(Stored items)
▽
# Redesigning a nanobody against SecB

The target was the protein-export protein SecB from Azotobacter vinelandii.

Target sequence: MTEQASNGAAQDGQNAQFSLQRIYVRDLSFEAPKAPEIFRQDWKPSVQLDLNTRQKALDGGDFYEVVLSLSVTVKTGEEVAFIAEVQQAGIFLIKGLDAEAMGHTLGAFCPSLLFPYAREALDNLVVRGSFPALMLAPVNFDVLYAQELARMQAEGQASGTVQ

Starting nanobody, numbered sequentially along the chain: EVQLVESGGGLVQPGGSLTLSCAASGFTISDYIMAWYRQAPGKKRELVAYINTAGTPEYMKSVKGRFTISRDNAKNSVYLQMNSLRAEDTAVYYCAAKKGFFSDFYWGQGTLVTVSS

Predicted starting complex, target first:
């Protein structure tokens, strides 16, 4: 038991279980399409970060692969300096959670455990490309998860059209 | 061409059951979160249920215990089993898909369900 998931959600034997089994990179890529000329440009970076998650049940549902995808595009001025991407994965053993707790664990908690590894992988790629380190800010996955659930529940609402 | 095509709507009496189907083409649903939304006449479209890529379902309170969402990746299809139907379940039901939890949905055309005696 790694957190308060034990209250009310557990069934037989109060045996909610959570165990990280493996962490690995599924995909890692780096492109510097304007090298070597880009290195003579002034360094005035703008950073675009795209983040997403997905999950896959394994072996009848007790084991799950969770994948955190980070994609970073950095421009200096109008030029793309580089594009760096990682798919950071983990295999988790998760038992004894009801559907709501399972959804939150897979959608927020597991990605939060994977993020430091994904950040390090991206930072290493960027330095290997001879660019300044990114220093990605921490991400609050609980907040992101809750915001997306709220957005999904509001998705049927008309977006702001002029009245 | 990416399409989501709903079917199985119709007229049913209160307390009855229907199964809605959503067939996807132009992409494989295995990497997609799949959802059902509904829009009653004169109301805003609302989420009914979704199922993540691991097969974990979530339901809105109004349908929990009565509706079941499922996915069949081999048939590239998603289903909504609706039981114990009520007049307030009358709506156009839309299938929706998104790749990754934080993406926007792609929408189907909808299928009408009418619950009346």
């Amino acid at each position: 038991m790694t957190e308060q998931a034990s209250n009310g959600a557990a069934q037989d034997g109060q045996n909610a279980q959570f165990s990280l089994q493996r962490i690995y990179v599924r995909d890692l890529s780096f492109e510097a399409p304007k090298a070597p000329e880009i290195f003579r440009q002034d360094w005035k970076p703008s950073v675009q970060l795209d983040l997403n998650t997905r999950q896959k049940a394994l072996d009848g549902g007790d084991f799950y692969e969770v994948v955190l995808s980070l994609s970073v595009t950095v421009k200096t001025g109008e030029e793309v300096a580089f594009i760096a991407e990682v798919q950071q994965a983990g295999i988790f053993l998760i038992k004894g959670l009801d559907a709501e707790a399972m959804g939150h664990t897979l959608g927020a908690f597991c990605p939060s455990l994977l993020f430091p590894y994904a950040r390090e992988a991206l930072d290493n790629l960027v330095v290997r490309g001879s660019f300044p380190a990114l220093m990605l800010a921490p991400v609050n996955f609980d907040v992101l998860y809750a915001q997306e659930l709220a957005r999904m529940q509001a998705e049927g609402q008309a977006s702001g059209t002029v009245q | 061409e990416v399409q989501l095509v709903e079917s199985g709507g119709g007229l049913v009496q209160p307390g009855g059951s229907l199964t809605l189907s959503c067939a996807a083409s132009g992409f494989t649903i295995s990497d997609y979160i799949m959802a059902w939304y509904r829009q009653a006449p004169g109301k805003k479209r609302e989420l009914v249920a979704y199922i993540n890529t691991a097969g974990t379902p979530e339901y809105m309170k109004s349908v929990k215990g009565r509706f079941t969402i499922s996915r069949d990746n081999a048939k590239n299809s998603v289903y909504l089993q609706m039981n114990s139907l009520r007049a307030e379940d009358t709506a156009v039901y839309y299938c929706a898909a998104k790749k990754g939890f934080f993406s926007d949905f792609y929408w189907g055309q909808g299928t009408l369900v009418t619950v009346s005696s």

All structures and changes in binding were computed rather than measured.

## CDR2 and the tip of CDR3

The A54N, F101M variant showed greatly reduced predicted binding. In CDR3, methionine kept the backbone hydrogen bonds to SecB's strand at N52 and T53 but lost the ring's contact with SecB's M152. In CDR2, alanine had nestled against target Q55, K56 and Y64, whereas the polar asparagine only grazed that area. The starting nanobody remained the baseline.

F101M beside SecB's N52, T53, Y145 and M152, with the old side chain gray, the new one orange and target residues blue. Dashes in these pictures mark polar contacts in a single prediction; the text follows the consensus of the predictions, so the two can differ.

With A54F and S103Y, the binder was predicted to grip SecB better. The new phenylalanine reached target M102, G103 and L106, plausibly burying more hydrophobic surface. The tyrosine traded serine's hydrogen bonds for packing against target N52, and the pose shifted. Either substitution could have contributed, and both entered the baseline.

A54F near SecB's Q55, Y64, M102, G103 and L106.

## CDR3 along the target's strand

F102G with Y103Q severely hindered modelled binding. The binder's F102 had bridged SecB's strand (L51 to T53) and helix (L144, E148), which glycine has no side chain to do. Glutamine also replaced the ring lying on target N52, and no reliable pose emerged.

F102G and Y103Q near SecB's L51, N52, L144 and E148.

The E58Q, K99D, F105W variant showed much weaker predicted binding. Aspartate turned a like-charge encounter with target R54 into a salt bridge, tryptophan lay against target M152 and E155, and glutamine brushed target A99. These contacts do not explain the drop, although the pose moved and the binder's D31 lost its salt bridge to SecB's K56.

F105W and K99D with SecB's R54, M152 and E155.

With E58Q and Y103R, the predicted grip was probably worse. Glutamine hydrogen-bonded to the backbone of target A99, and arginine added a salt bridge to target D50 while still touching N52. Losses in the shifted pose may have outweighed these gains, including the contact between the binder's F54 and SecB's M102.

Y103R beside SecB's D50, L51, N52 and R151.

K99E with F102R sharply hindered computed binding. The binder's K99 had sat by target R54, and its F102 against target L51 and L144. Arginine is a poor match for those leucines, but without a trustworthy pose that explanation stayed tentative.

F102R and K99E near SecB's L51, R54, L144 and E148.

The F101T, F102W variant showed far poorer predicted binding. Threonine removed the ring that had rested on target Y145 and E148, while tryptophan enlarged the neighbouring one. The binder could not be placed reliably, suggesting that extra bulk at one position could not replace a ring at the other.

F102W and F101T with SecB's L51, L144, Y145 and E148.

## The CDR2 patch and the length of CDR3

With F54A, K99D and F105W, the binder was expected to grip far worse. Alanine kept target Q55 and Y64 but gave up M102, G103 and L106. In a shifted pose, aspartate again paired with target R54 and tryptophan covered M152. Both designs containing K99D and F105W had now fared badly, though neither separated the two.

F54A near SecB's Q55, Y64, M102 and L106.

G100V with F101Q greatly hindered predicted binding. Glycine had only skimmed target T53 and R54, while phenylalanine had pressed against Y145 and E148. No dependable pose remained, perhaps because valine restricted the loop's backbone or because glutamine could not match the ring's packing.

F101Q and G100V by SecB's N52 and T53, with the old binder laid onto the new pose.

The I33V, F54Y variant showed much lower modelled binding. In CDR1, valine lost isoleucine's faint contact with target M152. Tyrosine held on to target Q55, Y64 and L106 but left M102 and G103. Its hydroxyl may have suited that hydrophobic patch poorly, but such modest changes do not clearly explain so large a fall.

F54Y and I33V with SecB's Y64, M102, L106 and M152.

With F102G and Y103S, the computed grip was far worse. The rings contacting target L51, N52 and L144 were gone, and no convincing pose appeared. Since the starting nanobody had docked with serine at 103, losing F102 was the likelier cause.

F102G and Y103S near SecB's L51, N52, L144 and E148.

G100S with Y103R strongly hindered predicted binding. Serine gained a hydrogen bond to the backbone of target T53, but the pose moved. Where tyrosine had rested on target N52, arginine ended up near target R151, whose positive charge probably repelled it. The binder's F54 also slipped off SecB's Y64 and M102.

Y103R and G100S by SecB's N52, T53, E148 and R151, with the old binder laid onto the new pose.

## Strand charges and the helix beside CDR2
△
Exercise goal:
The count alone is wanted: how many lines above hold the string "explain"?

Task response:
2